A good solution is to either dedicate a DNS server to the IDS box, or use a script/utility to do reverse-lookups on the items you are interested in. Not live, but when a human is looking at things.
They are right about one regard -- IDS configuration, monitoring and maintenance isn't for non-professionals. You *need* to know what you are doing.
Learning HOW to think is more important than learning WHAT to think.
It is really too bad the Enterasys product wasn't available. I've implemented that on a _very_ large government department network with dual T-3 pipes and collecting >1Gig of data per day. Yes, still many false alarms to sift through but the uptime was measured in months not days or hours. This same gov't department has had other IDS vendors try to bring in their products to no avail because none of them can stay up >24 hours.
Do really dense people warp space more than others?
I don't trust any "real world" shootout that doesn't show how the IDS were plugged into the network, how they determined an attack, and other such key points. You can't just say "we plugged it in and nothing worked." IDS are much more complicated than that. How and where were they plugged into the network fabric? Were they using switch port mirroring or passive ethernet taps at the uplinks? How do they know these attacks happened without initiating them themselves? That last one is the biggest single problem with "real world" testing. Unless you're launching the attacks yourself you do not know, and unless I missed it, they were relying on attacks to just happen out of the blue.
Now, they do raise some important issues with the backend storage of events and the need for clarity with the false positives and false negatives, but many of these can be dealt with by implementation of a real-time security console that does some form of event correlation from multiple security devices that says "The IDS sees this as a problem, the firewall sees it as a problem, and the target sees it as a problem. It's probably a problem. RED ALERT!" It's a much more intelligent way of dealing with events than just forwarding each one to a pager.
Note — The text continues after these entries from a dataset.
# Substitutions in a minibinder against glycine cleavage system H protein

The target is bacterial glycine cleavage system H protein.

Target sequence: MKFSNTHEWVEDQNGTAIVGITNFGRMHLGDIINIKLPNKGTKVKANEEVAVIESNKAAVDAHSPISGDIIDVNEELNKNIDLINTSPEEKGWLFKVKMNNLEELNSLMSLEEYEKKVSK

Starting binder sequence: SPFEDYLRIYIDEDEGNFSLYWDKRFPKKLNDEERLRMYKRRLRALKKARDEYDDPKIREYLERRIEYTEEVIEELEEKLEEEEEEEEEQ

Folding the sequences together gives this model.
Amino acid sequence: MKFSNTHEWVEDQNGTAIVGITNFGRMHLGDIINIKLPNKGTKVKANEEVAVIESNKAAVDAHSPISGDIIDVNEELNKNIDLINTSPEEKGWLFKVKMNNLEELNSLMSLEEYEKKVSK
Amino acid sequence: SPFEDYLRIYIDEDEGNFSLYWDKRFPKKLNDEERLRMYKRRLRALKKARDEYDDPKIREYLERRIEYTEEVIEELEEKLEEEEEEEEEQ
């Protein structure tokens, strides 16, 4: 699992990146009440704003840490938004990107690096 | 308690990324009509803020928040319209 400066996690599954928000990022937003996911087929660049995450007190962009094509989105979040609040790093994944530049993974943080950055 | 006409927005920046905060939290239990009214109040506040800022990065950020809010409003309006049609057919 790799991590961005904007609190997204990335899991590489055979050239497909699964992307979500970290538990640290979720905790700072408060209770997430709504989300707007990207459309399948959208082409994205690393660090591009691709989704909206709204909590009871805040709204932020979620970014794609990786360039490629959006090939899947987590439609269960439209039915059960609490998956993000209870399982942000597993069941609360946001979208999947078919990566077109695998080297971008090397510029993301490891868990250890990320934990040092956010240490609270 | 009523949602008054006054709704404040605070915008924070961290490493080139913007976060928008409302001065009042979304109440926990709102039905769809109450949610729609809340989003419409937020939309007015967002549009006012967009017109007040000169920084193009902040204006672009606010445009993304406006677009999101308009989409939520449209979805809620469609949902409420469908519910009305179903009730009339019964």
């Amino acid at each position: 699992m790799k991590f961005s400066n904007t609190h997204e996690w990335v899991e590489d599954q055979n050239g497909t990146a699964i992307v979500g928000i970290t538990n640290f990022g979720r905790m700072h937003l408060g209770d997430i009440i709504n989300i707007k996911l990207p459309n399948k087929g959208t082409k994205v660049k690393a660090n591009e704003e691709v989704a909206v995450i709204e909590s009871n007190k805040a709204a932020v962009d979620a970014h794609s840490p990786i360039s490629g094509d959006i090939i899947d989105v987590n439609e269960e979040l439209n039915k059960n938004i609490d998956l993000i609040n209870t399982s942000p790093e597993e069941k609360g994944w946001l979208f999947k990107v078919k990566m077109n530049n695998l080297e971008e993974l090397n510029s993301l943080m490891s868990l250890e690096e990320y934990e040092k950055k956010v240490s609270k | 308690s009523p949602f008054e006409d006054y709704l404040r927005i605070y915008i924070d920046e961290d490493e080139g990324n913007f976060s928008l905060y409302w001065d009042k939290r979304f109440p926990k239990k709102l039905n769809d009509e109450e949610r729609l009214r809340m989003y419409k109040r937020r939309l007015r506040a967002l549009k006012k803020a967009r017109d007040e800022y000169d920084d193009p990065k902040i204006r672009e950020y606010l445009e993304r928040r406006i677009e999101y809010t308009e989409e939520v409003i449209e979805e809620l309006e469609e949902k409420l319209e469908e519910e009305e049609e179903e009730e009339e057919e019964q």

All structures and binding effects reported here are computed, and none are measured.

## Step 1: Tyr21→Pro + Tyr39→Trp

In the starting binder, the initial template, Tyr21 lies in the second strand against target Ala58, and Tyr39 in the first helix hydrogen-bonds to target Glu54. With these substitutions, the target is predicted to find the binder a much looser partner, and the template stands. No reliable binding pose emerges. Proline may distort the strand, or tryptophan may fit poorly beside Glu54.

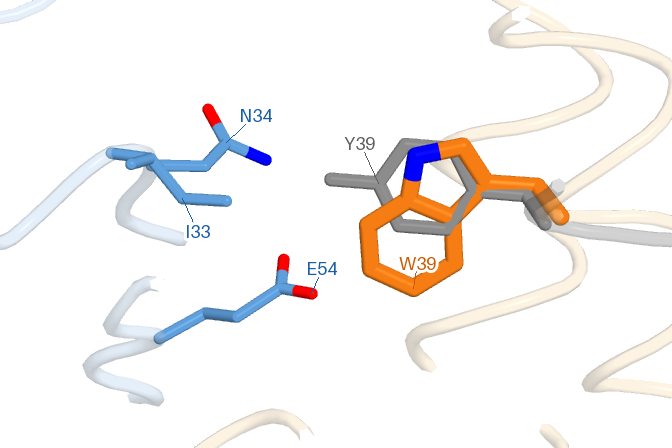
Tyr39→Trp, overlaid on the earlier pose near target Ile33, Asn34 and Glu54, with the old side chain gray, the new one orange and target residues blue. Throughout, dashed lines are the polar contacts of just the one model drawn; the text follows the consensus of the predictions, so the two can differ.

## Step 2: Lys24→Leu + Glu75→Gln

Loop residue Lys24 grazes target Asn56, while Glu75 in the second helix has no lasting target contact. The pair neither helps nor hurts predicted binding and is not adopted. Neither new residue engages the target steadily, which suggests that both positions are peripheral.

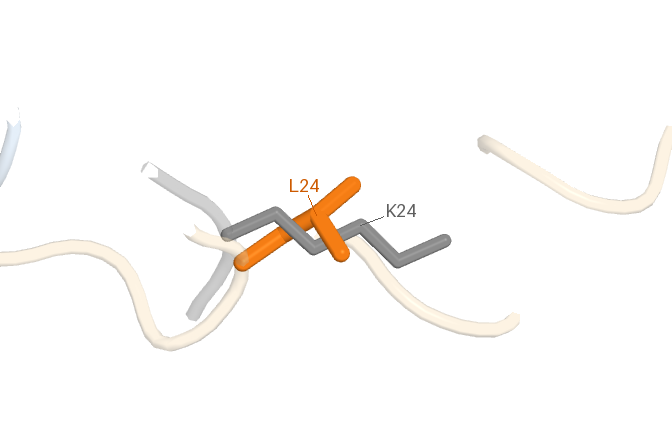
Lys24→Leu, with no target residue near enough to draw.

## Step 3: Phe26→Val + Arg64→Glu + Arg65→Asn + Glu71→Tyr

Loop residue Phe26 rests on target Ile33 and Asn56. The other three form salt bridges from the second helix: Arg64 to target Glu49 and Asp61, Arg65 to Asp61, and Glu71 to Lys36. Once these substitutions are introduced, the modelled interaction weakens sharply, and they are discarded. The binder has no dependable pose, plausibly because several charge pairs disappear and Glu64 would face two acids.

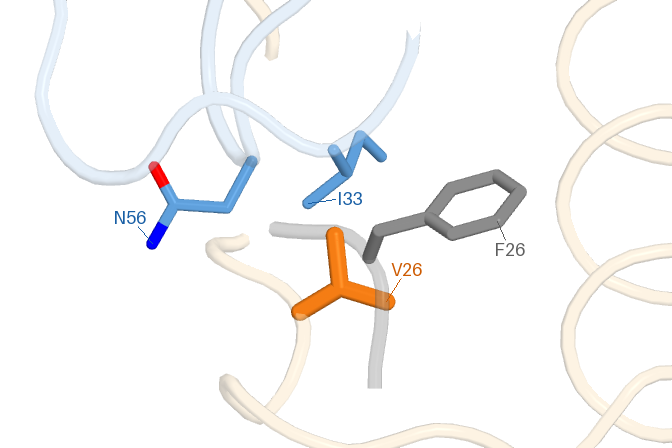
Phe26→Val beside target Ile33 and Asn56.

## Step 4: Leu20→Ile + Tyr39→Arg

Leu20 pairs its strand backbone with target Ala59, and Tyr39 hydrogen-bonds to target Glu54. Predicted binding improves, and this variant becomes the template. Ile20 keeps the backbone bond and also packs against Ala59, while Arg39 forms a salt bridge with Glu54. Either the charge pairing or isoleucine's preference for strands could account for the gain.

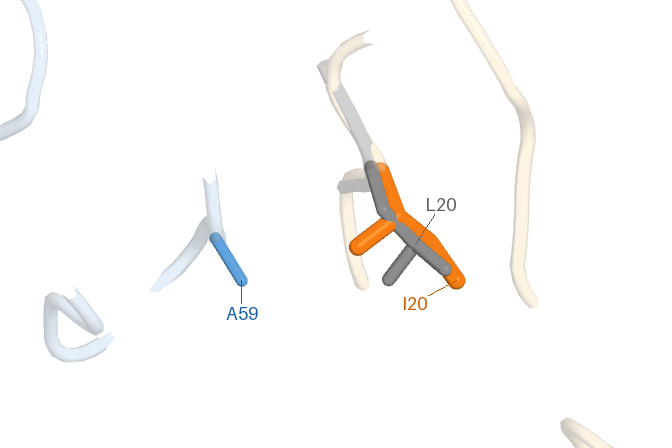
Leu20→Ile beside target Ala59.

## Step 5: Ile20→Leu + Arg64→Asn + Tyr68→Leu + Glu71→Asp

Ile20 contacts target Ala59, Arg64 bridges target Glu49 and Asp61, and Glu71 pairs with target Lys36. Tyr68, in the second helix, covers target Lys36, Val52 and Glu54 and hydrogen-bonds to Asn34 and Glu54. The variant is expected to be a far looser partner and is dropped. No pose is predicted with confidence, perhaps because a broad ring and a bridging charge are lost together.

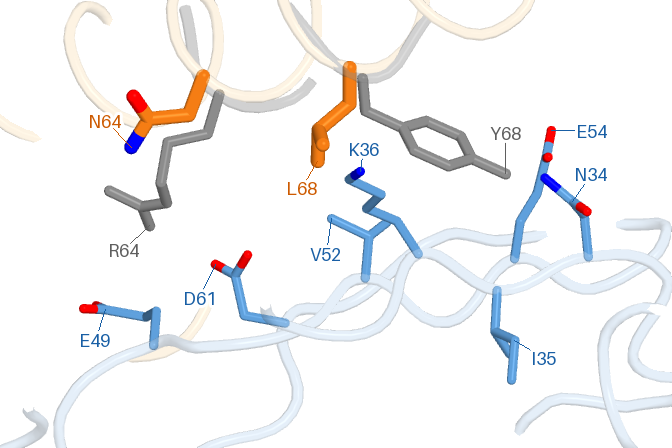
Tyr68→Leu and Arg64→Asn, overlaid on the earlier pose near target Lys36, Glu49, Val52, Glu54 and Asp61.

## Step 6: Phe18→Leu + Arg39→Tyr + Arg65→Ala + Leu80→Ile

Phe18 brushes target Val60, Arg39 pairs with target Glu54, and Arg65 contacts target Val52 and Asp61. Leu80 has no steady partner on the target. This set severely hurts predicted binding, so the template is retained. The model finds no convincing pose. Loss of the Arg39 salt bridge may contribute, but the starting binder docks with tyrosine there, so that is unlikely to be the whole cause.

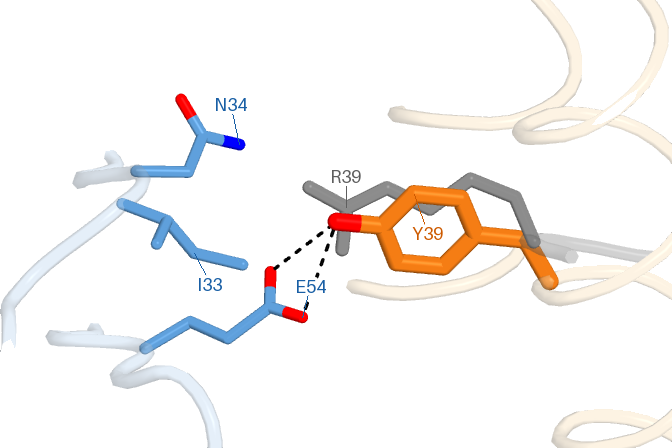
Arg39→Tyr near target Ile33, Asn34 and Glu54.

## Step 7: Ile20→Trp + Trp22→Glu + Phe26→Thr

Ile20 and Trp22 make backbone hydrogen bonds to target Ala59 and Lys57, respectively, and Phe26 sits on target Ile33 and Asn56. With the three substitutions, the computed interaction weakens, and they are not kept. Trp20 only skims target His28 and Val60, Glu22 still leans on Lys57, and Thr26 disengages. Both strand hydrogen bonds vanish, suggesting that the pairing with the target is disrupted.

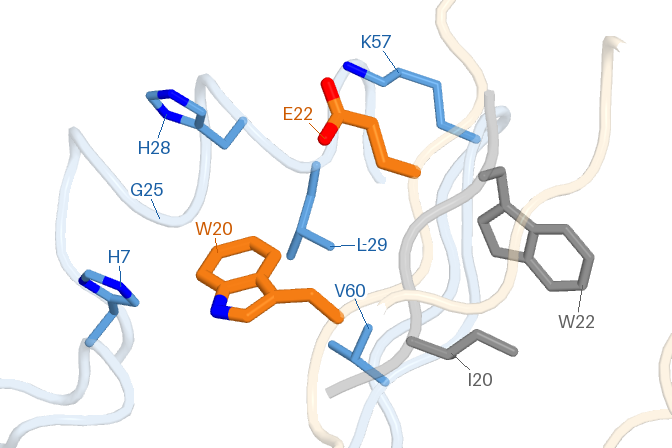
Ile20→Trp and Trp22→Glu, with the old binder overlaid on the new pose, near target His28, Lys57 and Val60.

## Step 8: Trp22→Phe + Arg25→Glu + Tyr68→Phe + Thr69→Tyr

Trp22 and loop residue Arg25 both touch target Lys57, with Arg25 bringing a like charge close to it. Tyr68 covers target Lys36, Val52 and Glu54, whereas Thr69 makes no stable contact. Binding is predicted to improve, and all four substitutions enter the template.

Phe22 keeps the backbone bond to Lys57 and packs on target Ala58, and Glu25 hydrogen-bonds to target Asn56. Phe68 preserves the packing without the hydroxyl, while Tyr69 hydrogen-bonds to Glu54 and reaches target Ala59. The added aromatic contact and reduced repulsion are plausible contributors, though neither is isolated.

We've always said security is a process which must be maintained and firewalls/IDS systems are not a panacea to network security. As someone who's been responsible for a large scale IDS roll-out at Enron Broadband Services, where we were ISS' single largest customer for RealSecure before everything went to hell, I feel confident saying that Network IDS is a very useful tool, provided you keep it out of the hands of people who have absolutely no clue what they're doing with it, like the three gentlemen who are responsible for this article.